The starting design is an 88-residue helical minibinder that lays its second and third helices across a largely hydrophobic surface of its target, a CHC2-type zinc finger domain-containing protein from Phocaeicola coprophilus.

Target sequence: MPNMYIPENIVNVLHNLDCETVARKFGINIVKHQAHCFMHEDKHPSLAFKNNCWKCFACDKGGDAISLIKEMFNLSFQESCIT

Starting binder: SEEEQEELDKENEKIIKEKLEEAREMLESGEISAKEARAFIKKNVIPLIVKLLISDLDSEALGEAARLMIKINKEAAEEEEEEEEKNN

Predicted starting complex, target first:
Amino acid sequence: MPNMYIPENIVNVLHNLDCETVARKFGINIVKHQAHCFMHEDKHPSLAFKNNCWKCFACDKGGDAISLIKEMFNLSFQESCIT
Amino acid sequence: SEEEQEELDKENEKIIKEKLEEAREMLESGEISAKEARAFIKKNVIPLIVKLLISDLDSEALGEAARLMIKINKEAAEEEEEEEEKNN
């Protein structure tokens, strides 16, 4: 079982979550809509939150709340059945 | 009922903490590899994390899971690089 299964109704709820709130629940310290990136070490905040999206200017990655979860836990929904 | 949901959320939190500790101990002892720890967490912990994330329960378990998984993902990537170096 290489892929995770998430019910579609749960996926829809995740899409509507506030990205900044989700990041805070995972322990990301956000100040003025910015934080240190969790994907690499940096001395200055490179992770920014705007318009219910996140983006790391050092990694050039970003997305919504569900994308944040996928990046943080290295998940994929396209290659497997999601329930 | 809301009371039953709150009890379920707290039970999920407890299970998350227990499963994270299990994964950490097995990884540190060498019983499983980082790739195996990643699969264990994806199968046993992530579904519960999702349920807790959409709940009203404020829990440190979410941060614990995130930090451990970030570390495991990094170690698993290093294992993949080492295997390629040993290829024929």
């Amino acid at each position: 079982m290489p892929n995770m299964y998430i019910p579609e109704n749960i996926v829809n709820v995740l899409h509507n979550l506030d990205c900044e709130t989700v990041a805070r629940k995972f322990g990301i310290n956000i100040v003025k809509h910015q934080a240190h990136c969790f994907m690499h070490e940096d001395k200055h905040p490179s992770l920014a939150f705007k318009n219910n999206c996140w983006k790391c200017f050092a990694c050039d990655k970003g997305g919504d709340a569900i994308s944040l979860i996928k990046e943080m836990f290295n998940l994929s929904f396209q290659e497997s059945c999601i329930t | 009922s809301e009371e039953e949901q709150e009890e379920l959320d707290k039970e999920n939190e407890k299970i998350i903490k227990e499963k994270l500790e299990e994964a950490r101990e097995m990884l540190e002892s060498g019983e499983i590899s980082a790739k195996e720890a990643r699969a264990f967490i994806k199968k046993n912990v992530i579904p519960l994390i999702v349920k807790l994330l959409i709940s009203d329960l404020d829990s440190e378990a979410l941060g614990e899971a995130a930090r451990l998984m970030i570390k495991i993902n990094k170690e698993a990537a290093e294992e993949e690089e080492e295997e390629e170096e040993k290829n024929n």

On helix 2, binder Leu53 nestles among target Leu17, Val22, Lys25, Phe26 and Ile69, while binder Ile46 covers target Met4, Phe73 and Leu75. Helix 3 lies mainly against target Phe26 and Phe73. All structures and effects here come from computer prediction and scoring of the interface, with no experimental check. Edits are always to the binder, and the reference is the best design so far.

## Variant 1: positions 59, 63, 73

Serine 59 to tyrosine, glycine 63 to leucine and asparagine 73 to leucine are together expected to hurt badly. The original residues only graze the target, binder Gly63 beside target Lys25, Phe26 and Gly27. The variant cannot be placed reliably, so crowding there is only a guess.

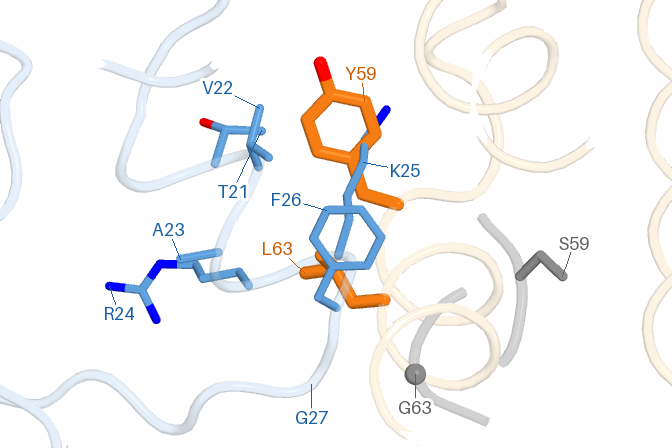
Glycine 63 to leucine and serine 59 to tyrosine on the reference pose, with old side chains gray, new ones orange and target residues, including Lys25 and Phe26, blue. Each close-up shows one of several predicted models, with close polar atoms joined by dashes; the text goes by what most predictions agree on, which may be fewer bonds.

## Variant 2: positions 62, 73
==
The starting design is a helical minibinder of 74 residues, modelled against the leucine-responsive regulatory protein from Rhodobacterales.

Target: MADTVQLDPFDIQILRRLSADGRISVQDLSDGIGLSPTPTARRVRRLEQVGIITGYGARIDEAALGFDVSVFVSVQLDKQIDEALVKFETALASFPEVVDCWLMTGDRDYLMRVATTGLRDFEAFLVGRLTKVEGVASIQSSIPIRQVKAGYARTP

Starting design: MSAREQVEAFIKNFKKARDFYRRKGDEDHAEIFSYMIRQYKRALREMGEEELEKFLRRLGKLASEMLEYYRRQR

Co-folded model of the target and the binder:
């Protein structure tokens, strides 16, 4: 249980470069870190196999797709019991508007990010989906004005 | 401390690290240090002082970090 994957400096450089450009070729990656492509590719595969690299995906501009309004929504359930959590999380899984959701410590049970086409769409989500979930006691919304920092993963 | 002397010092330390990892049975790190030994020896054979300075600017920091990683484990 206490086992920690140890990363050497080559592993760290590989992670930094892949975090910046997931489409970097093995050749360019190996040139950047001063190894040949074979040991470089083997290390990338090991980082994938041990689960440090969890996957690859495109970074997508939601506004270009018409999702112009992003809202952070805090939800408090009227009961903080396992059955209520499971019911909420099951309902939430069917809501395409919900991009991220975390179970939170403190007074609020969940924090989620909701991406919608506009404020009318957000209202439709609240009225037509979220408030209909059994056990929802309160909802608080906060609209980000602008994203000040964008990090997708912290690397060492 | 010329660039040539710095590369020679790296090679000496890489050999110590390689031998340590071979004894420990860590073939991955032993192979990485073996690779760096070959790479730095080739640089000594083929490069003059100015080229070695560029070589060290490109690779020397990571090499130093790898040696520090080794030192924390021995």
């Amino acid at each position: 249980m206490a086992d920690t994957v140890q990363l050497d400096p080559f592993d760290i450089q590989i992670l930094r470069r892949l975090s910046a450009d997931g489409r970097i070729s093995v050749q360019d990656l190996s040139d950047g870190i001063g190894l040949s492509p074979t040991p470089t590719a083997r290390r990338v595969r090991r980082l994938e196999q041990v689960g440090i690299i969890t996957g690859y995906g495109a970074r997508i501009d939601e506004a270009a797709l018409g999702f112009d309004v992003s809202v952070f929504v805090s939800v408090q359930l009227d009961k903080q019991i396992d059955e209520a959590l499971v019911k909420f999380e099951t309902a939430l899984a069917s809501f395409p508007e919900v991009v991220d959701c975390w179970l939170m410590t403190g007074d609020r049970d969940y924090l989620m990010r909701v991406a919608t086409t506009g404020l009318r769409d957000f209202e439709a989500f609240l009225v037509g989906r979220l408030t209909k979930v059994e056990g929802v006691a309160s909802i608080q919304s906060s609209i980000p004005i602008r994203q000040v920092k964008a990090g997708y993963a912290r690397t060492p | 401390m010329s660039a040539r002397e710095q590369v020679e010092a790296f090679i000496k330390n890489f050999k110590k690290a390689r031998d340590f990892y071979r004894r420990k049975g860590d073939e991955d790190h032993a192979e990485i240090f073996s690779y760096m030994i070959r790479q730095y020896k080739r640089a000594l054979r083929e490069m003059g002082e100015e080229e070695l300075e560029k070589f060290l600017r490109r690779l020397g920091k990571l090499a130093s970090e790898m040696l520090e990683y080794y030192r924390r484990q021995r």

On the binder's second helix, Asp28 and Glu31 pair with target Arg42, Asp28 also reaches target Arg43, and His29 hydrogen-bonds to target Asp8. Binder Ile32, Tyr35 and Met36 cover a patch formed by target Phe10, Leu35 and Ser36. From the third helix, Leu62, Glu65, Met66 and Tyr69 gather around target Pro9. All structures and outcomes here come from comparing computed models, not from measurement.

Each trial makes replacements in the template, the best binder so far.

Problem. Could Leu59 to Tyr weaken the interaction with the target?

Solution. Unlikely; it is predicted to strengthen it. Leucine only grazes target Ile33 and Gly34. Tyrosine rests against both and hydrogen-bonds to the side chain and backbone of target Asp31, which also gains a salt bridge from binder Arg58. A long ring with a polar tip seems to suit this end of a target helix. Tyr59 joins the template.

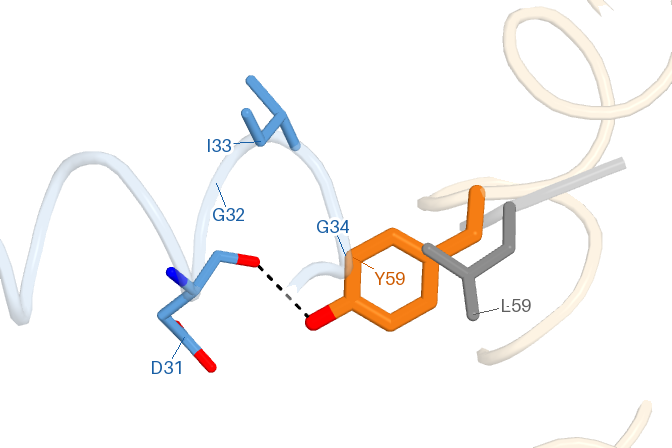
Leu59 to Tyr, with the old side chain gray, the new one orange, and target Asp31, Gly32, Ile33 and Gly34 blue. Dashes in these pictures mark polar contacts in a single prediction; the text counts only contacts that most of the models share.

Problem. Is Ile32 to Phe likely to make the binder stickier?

Problem details: Only a number is expected here: how many lines of the records above contain "best".

Written answer: 2